However until the variable is initialised, that piece of memory could contain anything. This is why using it is unpredictable.
Other languages may assist you in this area by initialising variables automatically when you assign them, but as a C programmer you are working with a fairly low-level language that makes no assumptions about what you want to do with your program. You as the programmer must explicitly tell the program to do everything.
This means initialising variables, but it also means a lot more besides. For example, in C you need to be very careful that you de-allocate any resources that you allocate once you're finished with them. Other languages will automatically clean up after you when the program finished; but in C if you forget, you'll just end up with memory leaks.
C will let you get do a lot of things that would be difficult or impossible in other languages. But this power also means that you have to take responsibility for the housekeeping tasks that you take for granted in those other languages.
You might end up using a variable declared outside the scope of your current method.
Consider the following
int count = 0;
while(count < 500)
{
doFunction();
count ++;
}
...
void doFunction() {
count = sizeof(someString);
print(count);
}
In C, using the values of uninitialized automatic variables (non-static locals and parameter variables) that satisfy the requirement for being a register variable is undefined behavior, because such variables values may have been fetched from a register and certain platforms may abort your program if you read such uninitialized values. This includes variables of type unsigned char (this was added to a later C spec, to accommodate these platforms).

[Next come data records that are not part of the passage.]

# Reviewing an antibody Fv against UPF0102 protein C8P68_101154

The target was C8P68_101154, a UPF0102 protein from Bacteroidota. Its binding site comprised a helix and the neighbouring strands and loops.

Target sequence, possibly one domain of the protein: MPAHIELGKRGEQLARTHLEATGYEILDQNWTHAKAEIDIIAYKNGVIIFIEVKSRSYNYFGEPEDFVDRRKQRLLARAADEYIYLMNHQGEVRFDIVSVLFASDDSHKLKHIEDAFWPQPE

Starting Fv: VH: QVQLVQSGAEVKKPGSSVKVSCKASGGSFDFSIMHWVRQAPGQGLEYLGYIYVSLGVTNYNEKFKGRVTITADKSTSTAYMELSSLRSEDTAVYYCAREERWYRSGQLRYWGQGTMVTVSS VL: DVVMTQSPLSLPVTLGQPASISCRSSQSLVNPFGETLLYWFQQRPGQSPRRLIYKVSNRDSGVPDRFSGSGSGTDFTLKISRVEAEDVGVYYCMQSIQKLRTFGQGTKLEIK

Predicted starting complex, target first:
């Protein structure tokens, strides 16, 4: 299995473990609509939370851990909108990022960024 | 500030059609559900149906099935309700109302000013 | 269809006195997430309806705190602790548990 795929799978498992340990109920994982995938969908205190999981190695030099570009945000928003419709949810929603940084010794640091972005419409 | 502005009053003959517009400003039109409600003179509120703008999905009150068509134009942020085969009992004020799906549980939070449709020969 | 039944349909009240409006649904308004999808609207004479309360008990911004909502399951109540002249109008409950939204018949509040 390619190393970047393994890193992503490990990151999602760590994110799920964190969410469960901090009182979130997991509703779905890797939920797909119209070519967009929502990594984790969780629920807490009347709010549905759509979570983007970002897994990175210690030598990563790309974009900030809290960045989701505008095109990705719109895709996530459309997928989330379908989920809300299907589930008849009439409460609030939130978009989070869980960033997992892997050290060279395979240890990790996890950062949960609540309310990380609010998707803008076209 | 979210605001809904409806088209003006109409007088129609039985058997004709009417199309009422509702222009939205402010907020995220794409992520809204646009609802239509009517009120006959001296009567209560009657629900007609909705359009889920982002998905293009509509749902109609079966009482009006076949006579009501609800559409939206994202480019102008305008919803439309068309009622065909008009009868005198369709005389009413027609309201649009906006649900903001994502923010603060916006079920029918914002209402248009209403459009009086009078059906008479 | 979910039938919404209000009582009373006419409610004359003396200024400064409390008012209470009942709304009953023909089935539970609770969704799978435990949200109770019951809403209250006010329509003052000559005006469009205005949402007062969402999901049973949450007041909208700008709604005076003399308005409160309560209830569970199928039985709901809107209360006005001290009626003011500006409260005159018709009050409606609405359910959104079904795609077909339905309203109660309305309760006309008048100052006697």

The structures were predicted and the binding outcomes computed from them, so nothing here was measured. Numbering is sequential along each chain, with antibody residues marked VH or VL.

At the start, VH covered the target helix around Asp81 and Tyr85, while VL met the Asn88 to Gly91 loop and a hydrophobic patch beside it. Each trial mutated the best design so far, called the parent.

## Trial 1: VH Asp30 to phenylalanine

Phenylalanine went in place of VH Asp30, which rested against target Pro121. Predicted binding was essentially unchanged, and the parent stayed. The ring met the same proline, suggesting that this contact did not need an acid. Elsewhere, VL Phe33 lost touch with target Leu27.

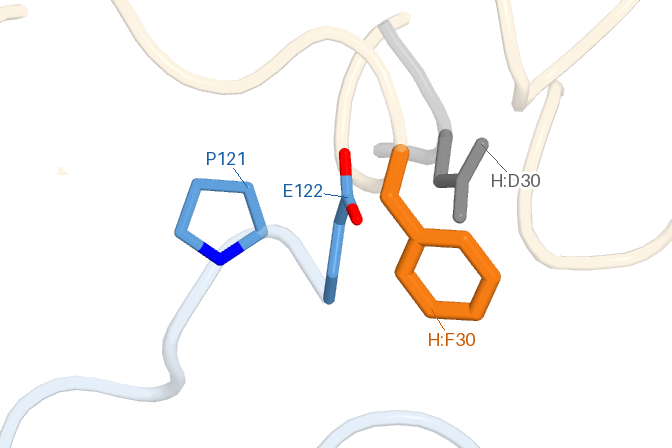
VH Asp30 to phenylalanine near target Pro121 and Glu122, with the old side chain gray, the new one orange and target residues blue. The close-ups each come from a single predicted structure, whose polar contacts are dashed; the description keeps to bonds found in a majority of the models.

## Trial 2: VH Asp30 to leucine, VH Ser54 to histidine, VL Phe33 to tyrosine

Using values of uninitialized automatic variables that do not satisfy the requirement for being a register variable, like variables that have their addresses taken, is fine as long as the C implementation you use hasn't got trap representations for the variable type you use. For example if the variable type is unsigned char, the Standard requires all platforms not to have trap representations stored in such variables, and a read of an indeterminate value from it will always succeed and is not undefined behavior. Types like int or short don't have such guarantees, so your program may crash, depending on the C implementation you use.
Variables of static storage duration are always initialized if you don't do it explicitly, so you don't have to worry here.
For variables of allocated storage duration (malloc ...), the same applies as for automatic variables that don't satisfy the requirements for being a register variable, because in these cases the affected C implementations need to make your program read from memory, and won't run into the problems in which register reads may raise exceptions.
In C the value of an uninitialized variable is indeterminate. This means you don't know its value and it can differ depending on platform and compiler. The same is also true for compounds such as struct and union types.
Why? Sometimes you don't need to initialize a variable as you are going to pass it to a function that fills it and that doesn't care about what is in the variable. You don't want the overhead of initialization imposed upon you.
How? Primitive types can be initialized from literals or function return values.
int i = 0;
int j = foo();
Structures can be zero intialized with the aggregate intializer syntax:
struct Foo { int i; int j; }
struct Foo f = {0};
At the risk of being pedantic, the statement
DON'T use a variable that hasn't been initialized.
is incorrect. If would be better expressed:
Do not use the value of an uninitialised variable.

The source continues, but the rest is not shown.